#### Data to process:
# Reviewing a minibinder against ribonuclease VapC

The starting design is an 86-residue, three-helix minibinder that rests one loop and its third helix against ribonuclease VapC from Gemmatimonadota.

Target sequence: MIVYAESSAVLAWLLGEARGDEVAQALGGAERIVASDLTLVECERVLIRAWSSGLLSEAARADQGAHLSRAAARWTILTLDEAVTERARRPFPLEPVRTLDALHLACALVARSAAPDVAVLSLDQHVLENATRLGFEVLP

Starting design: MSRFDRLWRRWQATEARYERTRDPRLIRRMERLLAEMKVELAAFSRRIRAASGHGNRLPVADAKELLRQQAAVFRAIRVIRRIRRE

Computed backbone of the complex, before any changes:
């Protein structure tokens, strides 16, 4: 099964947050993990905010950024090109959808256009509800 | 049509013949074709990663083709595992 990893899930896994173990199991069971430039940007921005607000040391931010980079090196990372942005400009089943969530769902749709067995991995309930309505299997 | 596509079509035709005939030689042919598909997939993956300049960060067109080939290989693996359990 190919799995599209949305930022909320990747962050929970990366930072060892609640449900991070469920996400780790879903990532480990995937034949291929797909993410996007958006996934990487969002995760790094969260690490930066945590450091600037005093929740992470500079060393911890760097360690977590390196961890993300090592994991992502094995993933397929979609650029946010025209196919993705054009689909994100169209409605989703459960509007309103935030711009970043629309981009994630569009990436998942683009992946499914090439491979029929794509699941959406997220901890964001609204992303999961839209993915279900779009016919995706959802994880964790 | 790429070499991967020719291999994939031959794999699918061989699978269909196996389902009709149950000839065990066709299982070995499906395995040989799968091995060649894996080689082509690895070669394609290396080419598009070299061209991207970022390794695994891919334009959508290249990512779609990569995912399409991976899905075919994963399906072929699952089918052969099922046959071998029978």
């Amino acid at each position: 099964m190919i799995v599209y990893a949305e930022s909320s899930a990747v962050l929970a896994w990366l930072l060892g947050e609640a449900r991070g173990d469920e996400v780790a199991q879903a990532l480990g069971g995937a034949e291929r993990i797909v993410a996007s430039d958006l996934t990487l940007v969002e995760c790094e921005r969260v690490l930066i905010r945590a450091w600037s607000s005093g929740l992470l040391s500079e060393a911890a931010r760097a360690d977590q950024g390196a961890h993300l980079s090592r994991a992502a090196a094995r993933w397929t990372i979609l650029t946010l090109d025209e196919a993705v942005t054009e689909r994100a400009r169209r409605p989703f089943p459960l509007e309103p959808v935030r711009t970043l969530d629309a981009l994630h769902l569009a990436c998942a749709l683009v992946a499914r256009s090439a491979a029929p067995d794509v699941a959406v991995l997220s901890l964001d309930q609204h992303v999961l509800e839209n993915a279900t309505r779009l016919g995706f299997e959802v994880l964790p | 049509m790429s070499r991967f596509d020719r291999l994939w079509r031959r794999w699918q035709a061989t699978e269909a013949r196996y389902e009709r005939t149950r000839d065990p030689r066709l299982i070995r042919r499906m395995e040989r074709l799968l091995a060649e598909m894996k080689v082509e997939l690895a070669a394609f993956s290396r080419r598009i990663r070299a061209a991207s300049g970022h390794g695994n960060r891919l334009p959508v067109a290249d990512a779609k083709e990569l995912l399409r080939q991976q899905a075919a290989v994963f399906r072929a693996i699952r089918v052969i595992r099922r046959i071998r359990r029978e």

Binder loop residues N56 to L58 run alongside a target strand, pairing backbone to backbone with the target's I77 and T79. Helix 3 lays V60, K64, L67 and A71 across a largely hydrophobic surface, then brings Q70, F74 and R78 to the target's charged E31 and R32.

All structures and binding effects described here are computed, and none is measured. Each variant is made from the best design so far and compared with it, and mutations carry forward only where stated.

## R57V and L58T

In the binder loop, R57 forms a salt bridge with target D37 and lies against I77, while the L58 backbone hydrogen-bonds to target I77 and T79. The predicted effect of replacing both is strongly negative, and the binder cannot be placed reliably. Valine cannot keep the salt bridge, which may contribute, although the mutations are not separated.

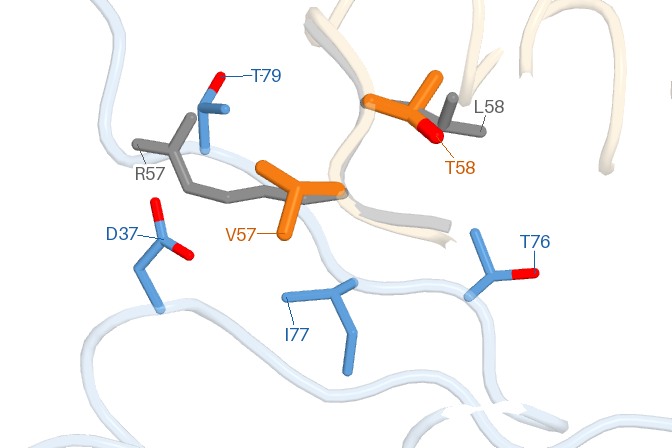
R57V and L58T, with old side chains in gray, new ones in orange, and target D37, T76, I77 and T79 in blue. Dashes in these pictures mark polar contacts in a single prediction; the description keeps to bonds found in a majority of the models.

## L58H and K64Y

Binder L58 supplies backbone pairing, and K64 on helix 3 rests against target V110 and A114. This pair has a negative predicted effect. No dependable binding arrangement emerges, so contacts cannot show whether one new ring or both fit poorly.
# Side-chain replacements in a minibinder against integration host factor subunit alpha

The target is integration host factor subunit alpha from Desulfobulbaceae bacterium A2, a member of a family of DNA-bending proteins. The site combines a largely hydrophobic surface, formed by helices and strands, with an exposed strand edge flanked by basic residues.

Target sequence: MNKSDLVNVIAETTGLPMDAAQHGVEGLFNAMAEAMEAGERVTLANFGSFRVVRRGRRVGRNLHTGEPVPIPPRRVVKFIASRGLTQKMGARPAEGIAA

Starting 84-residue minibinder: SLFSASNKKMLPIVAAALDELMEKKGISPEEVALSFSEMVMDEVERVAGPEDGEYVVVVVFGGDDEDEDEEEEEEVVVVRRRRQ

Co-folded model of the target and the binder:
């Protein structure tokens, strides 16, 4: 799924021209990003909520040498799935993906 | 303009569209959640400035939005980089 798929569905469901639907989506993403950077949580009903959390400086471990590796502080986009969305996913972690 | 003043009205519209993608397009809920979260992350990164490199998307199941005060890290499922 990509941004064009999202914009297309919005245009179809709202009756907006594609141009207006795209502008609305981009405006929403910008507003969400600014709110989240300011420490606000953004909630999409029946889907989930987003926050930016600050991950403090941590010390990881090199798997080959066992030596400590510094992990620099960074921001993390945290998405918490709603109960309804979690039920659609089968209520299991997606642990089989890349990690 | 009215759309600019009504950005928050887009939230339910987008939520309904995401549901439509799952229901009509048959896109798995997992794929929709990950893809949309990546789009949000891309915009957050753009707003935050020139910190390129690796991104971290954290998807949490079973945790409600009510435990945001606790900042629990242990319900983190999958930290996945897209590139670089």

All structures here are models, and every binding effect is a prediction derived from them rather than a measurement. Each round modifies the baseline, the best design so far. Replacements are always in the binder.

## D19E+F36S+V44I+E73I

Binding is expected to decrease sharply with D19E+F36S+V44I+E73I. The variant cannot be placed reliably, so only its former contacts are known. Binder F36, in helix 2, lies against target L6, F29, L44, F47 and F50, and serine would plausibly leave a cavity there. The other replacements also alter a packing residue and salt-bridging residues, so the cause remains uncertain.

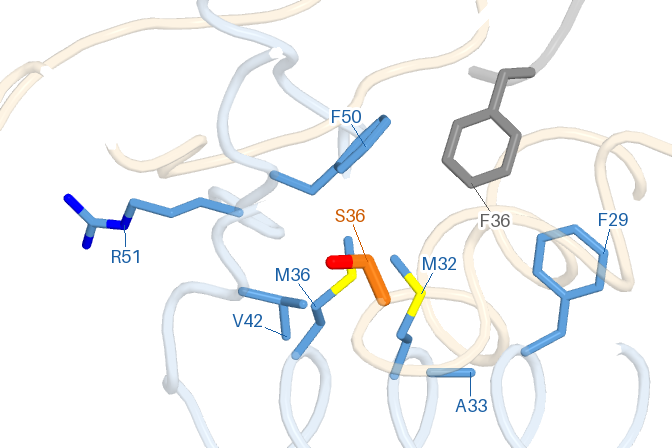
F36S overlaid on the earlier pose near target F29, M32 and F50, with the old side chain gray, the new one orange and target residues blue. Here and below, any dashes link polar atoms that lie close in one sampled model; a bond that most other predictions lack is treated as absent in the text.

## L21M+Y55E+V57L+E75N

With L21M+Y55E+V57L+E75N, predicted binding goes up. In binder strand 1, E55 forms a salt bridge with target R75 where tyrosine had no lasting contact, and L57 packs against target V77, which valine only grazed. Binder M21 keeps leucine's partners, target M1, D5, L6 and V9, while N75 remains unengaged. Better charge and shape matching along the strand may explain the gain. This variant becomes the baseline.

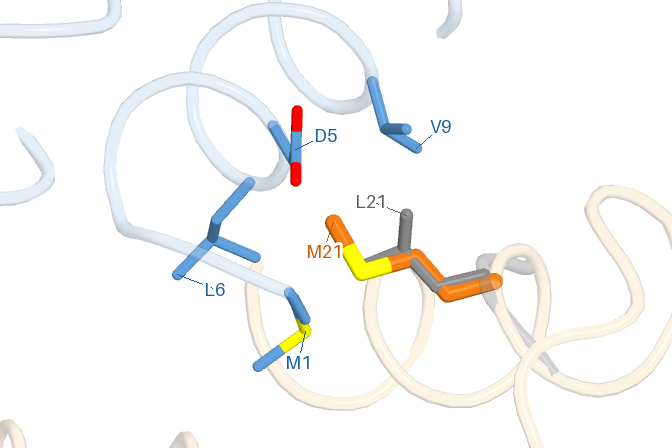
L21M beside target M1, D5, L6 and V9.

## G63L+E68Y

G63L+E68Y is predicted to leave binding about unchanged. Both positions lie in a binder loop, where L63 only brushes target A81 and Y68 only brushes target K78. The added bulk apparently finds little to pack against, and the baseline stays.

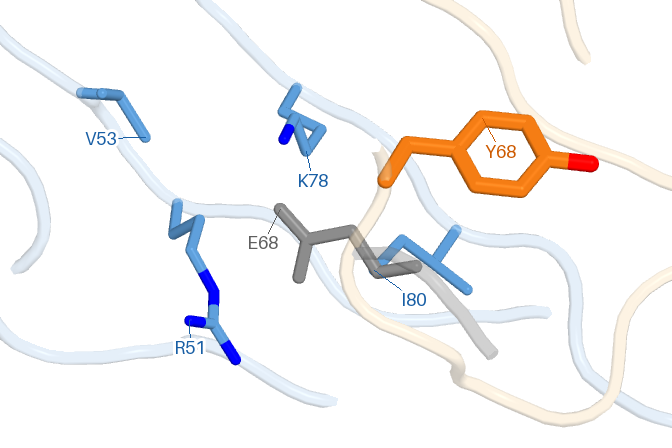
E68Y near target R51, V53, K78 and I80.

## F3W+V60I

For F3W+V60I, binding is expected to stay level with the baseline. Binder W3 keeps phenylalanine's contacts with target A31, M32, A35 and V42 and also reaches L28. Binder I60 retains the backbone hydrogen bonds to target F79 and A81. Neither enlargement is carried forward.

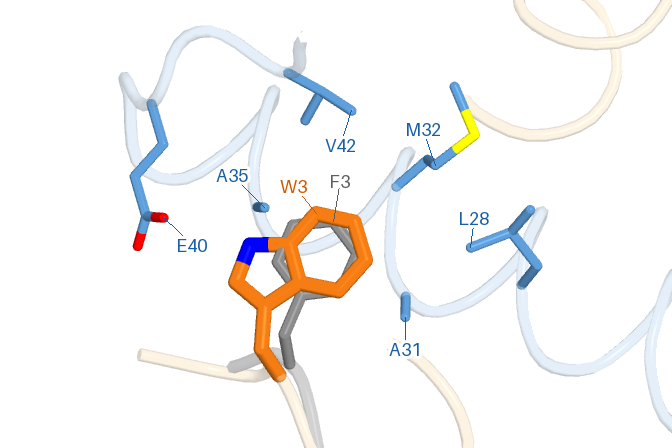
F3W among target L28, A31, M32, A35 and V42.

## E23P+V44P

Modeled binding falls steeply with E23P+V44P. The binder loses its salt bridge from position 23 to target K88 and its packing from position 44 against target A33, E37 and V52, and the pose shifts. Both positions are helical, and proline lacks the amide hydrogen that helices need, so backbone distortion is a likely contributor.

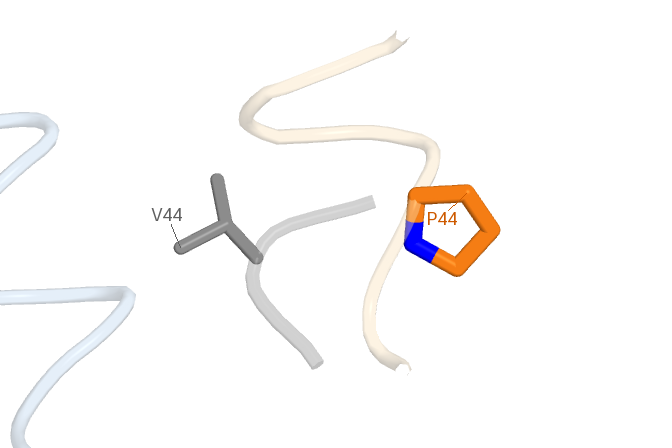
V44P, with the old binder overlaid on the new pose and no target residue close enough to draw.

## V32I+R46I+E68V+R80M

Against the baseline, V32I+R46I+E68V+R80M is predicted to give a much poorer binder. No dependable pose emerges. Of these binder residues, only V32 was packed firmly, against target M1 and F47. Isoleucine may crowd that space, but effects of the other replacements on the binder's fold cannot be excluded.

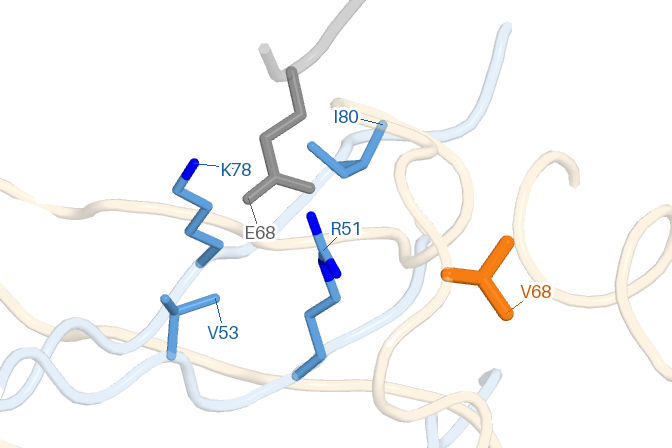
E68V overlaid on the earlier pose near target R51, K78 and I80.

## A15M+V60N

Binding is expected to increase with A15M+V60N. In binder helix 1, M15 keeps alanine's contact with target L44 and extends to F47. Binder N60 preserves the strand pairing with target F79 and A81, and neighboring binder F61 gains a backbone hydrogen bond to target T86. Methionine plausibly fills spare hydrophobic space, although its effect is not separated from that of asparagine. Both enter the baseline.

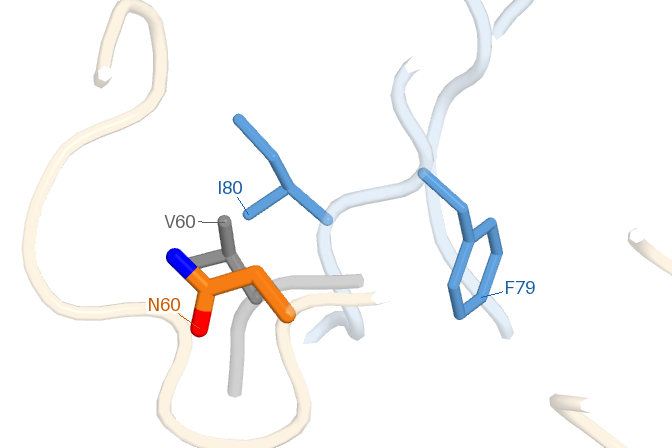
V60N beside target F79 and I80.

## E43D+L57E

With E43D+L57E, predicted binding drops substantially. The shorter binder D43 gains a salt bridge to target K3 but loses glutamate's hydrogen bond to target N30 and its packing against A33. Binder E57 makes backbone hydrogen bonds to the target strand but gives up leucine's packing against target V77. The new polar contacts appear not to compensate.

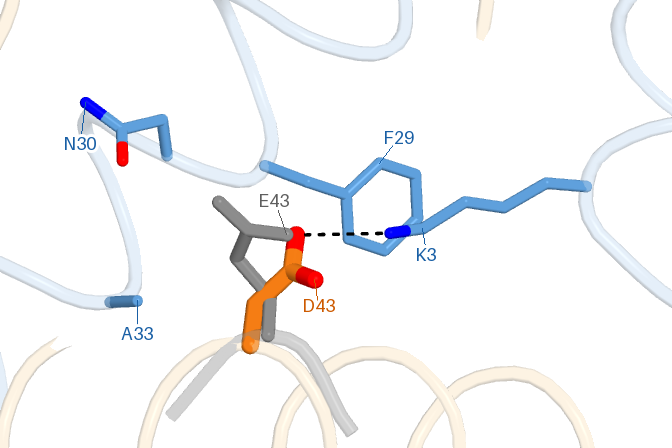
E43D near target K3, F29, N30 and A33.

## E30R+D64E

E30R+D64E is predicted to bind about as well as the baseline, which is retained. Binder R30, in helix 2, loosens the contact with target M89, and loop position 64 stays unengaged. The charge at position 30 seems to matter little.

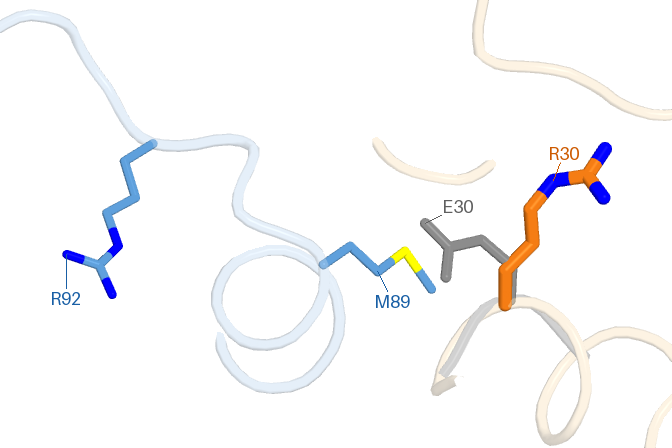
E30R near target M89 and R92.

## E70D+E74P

#### What the task asks:
Since only the number is needed, state how many lines of the listing contain the word "surface".

#### Written response:
2